Matona and three other senior executives were “asked to step aside” by Eskom’s board in an effort to turn things around, according to board chairperson Zola Tsotsi.
“To ensure that this process is as transparent and uninhibited as possible the Board has also resolved that four of its senior executives, including the chief executive, should step down for the duration of this enquiry,” he said.
Tsotsi has insisted that the suspensions are not related to any wrongdoing.
The suspensions come while Eskom has set up an independent enquiry on the current status of the business and its challenges.

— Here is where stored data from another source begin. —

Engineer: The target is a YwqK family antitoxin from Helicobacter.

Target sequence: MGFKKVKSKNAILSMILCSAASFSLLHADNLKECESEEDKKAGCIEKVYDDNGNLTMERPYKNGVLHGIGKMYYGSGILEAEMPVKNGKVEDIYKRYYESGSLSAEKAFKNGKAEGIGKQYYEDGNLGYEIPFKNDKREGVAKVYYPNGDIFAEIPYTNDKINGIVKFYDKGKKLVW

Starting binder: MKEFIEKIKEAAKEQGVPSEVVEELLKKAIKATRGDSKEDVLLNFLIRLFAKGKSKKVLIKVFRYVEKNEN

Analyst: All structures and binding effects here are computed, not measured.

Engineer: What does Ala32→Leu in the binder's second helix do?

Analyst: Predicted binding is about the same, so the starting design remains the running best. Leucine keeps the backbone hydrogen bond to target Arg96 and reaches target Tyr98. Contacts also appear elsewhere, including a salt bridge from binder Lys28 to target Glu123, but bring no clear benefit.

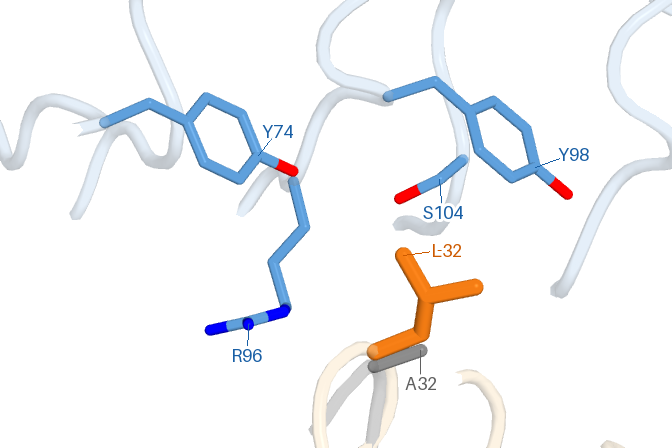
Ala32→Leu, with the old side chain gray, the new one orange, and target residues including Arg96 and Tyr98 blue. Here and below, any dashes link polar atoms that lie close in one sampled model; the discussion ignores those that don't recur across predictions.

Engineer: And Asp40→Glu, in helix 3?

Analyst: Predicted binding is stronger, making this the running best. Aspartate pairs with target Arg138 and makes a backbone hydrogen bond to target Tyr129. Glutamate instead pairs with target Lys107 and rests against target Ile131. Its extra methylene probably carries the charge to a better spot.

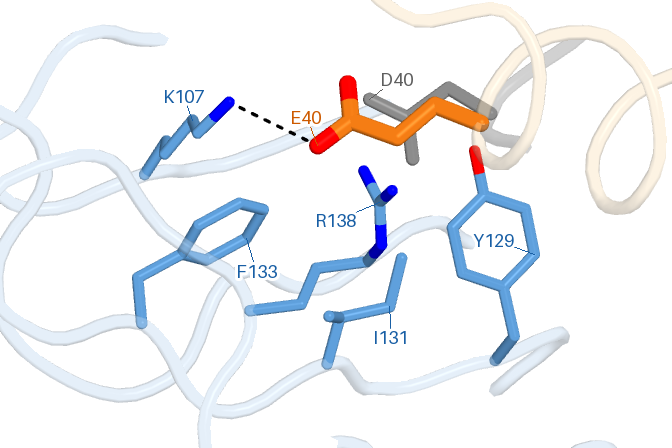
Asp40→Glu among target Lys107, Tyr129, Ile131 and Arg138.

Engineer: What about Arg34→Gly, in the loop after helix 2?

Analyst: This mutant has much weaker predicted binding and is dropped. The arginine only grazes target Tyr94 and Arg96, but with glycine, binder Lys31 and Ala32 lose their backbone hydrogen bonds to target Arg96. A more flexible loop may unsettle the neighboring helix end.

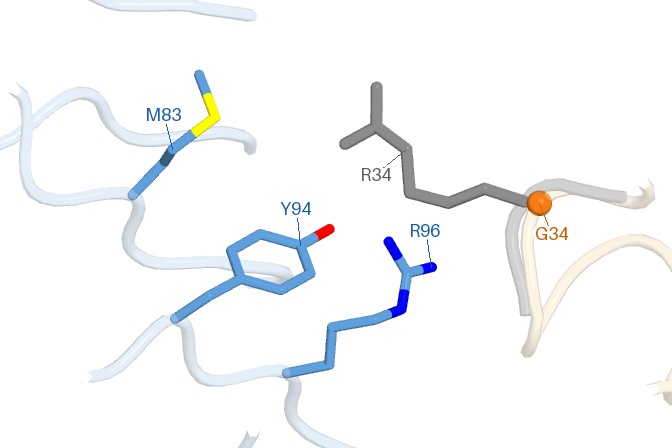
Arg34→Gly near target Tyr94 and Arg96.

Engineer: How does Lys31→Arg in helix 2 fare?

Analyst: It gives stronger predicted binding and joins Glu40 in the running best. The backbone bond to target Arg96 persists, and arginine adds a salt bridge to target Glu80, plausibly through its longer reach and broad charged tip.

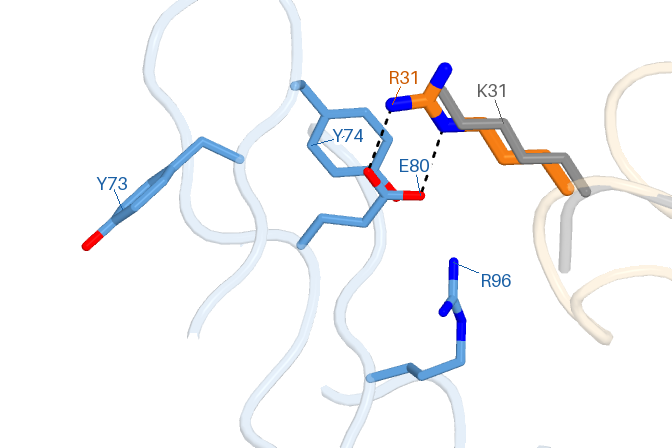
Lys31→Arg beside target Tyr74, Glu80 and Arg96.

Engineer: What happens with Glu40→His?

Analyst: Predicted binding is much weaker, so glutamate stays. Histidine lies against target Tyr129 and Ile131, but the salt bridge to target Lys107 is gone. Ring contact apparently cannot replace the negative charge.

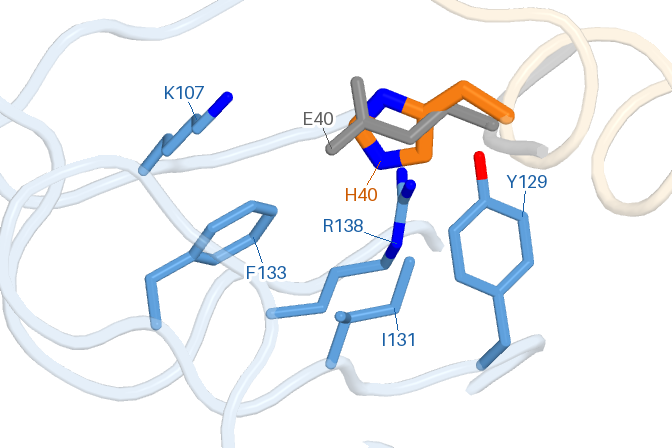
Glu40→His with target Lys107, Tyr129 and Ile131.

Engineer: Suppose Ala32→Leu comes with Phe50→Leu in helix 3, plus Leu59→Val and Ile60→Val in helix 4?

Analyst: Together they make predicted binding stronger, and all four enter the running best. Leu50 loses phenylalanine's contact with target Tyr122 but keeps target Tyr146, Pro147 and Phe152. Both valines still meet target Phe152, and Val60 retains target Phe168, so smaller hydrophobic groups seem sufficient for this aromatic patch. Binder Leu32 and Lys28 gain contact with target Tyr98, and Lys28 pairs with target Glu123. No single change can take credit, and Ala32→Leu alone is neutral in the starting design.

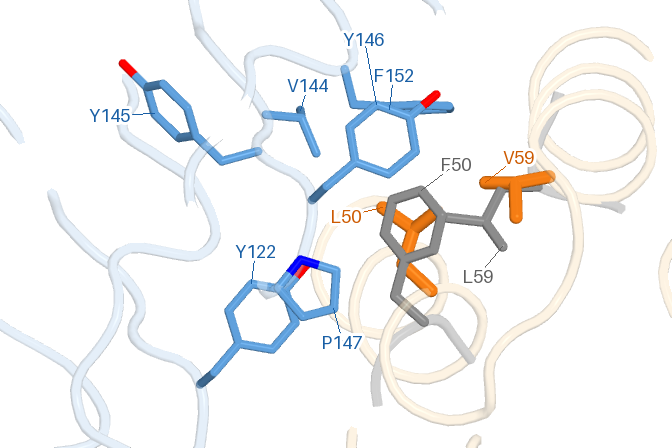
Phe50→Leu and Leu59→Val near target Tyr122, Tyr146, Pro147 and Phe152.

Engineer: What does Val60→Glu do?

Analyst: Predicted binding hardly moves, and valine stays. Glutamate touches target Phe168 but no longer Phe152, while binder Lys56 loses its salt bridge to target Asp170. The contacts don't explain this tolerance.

This “fact-finding enquiry” is set to give an analysis on:
- The poor performance of generation plants;
- Delays in bringing the new generation plant on-stream;
- High costs of primary energy; and
- Cash flow challenges.
“We invoked the term suspension but there is no intent or suspicion of wrongdoing. No charges were laid against them. There were suspensions because we feel it’s important that the excercise is carried on in an unfettered environment,” Tsotsi told a media conference in Johannesburg.
Other suspensions include Eskom’s financial director Tsholofelo Molefe, head of commercial and technology Matshela Koko, and head of group capital Dan Marokane.
“One of the current non-executive Board members, Mr Zethembe Khoza, has been asked to assume the position of interim chief executive. Mr Khoza will be supported by Ms Nonkululeko Veleti (Finance), Mr Abram Masango (Group Capital) and Mr Edwin Mabelane (Commercial and Technology),” Tsotsi announced.
He reiterated that there was no culpability implied or insinuated by the board to the suspended executives.
Despite the massive shake-up, Tsotsi would not admit that Eskom is in a crisis and maintains that they are facing “a set of challenges that can be overcome”.